● WHAT THIS TASK INVOLVES:
Wherever an image appears in the records, exclude it, and reproduce everything else exactly.

● DATA PROVIDED:
--- START ---

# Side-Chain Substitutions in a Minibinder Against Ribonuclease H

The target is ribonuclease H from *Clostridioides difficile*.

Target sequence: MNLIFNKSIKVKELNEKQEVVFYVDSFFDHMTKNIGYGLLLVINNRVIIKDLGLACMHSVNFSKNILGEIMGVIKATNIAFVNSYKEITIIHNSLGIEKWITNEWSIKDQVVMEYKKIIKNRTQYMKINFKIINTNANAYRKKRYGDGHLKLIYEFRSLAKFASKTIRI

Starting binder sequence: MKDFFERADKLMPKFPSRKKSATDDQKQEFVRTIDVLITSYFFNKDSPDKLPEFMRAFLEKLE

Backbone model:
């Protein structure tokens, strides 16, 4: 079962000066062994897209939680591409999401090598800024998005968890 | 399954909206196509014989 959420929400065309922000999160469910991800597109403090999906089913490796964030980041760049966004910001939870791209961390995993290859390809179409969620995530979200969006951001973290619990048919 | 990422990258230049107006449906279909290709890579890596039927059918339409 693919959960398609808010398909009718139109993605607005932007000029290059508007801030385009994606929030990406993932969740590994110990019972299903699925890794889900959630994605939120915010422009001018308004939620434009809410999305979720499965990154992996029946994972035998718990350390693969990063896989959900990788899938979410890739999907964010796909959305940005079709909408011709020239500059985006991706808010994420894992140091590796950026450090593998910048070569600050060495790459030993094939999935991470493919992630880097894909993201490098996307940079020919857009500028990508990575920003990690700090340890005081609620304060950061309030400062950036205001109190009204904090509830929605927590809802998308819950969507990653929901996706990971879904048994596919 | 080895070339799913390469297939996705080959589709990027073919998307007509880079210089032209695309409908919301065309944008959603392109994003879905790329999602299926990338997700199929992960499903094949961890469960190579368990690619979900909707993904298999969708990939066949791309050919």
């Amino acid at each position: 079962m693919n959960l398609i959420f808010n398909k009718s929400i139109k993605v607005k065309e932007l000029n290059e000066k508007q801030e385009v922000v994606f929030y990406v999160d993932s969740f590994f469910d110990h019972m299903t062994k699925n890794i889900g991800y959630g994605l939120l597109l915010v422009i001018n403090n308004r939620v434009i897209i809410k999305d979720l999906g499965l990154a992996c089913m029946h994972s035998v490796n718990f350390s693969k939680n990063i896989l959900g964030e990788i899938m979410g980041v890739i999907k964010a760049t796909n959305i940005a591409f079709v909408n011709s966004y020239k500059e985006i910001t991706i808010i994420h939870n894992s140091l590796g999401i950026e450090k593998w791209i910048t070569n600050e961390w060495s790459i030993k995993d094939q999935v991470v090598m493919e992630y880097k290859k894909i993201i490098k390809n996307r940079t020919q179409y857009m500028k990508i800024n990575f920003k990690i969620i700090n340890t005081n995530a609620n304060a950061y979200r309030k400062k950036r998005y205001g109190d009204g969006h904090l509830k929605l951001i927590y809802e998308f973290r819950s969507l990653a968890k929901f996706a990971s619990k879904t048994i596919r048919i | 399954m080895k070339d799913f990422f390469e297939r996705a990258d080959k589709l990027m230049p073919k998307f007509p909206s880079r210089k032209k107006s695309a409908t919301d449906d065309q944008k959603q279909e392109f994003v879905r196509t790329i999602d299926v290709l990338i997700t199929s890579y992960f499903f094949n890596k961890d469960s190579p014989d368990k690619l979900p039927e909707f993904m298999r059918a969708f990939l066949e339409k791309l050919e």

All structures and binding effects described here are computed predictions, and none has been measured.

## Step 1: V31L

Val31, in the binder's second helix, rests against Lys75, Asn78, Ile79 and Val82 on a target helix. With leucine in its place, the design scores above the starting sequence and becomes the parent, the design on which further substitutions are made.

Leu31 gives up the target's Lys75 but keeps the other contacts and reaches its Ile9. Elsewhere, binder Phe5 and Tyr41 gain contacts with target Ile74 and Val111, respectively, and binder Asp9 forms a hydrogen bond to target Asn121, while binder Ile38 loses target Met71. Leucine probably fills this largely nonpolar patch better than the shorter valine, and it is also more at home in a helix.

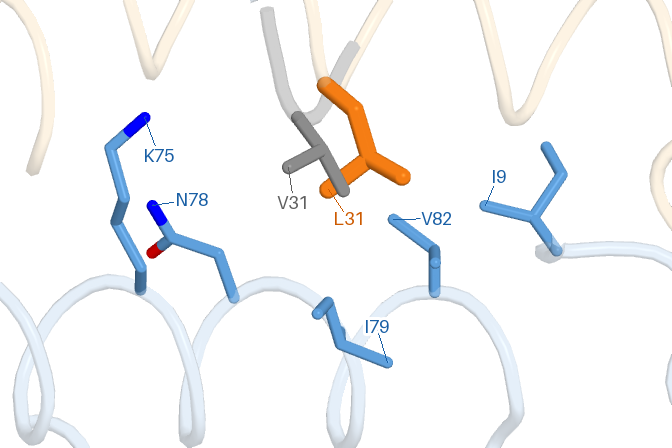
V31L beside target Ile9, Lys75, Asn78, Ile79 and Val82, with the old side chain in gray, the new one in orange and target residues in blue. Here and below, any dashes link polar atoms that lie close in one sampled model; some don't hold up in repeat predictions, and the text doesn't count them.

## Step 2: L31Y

--- END ---

● RESPONSE TO THE EXERCISE:
# Side-Chain Substitutions in a Minibinder Against Ribonuclease H

The target is ribonuclease H from *Clostridioides difficile*.

Target sequence: MNLIFNKSIKVKELNEKQEVVFYVDSFFDHMTKNIGYGLLLVINNRVIIKDLGLACMHSVNFSKNILGEIMGVIKATNIAFVNSYKEITIIHNSLGIEKWITNEWSIKDQVVMEYKKIIKNRTQYMKINFKIINTNANAYRKKRYGDGHLKLIYEFRSLAKFASKTIRI

Starting binder sequence: MKDFFERADKLMPKFPSRKKSATDDQKQEFVRTIDVLITSYFFNKDSPDKLPEFMRAFLEKLE

Backbone model:
């Protein structure tokens, strides 16, 4: 079962000066062994897209939680591409999401090598800024998005968890 | 399954909206196509014989 959420929400065309922000999160469910991800597109403090999906089913490796964030980041760049966004910001939870791209961390995993290859390809179409969620995530979200969006951001973290619990048919 | 990422990258230049107006449906279909290709890579890596039927059918339409 693919959960398609808010398909009718139109993605607005932007000029290059508007801030385009994606929030990406993932969740590994110990019972299903699925890794889900959630994605939120915010422009001018308004939620434009809410999305979720499965990154992996029946994972035998718990350390693969990063896989959900990788899938979410890739999907964010796909959305940005079709909408011709020239500059985006991706808010994420894992140091590796950026450090593998910048070569600050060495790459030993094939999935991470493919992630880097894909993201490098996307940079020919857009500028990508990575920003990690700090340890005081609620304060950061309030400062950036205001109190009204904090509830929605927590809802998308819950969507990653929901996706990971879904048994596919 | 080895070339799913390469297939996705080959589709990027073919998307007509880079210089032209695309409908919301065309944008959603392109994003879905790329999602299926990338997700199929992960499903094949961890469960190579368990690619979900909707993904298999969708990939066949791309050919």
């Amino acid at each position: 079962m693919n959960l398609i959420f808010n398909k009718s929400i139109k993605v607005k065309e932007l000029n290059e000066k508007q801030e385009v922000v994606f929030y990406v999160d993932s969740f590994f469910d110990h019972m299903t062994k699925n890794i889900g991800y959630g994605l939120l597109l915010v422009i001018n403090n308004r939620v434009i897209i809410k999305d979720l999906g499965l990154a992996c089913m029946h994972s035998v490796n718990f350390s693969k939680n990063i896989l959900g964030e990788i899938m979410g980041v890739i999907k964010a760049t796909n959305i940005a591409f079709v909408n011709s966004y020239k500059e985006i910001t991706i808010i994420h939870n894992s140091l590796g999401i950026e450090k593998w791209i910048t070569n600050e961390w060495s790459i030993k995993d094939q999935v991470v090598m493919e992630y880097k290859k894909i993201i490098k390809n996307r940079t020919q179409y857009m500028k990508i800024n990575f920003k990690i969620i700090n340890t005081n995530a609620n304060a950061y979200r309030k400062k950036r998005y205001g109190d009204g969006h904090l509830k929605l951001i927590y809802e998308f973290r819950s969507l990653a968890k929901f996706a990971s619990k879904t048994i596919r048919i | 399954m080895k070339d799913f990422f390469e297939r996705a990258d080959k589709l990027m230049p073919k998307f007509p909206s880079r210089k032209k107006s695309a409908t919301d449906d065309q944008k959603q279909e392109f994003v879905r196509t790329i999602d299926v290709l990338i997700t199929s890579y992960f499903f094949n890596k961890d469960s190579p014989d368990k690619l979900p039927e909707f993904m298999r059918a969708f990939l066949e339409k791309l050919e």

All structures and binding effects described here are computed predictions, and none has been measured.

## Step 1: V31L

Val31, in the binder's second helix, rests against Lys75, Asn78, Ile79 and Val82 on a target helix. With leucine in its place, the design scores above the starting sequence and becomes the parent, the design on which further substitutions are made.

Leu31 gives up the target's Lys75 but keeps the other contacts and reaches its Ile9. Elsewhere, binder Phe5 and Tyr41 gain contacts with target Ile74 and Val111, respectively, and binder Asp9 forms a hydrogen bond to target Asn121, while binder Ile38 loses target Met71. Leucine probably fills this largely nonpolar patch better than the shorter valine, and it is also more at home in a helix.

V31L beside target Ile9, Lys75, Asn78, Ile79 and Val82, with the old side chain in gray, the new one in orange and target residues in blue. Here and below, any dashes link polar atoms that lie close in one sampled model; some don't hold up in repeat predictions, and the text doesn't count them.

## Step 2: L31Y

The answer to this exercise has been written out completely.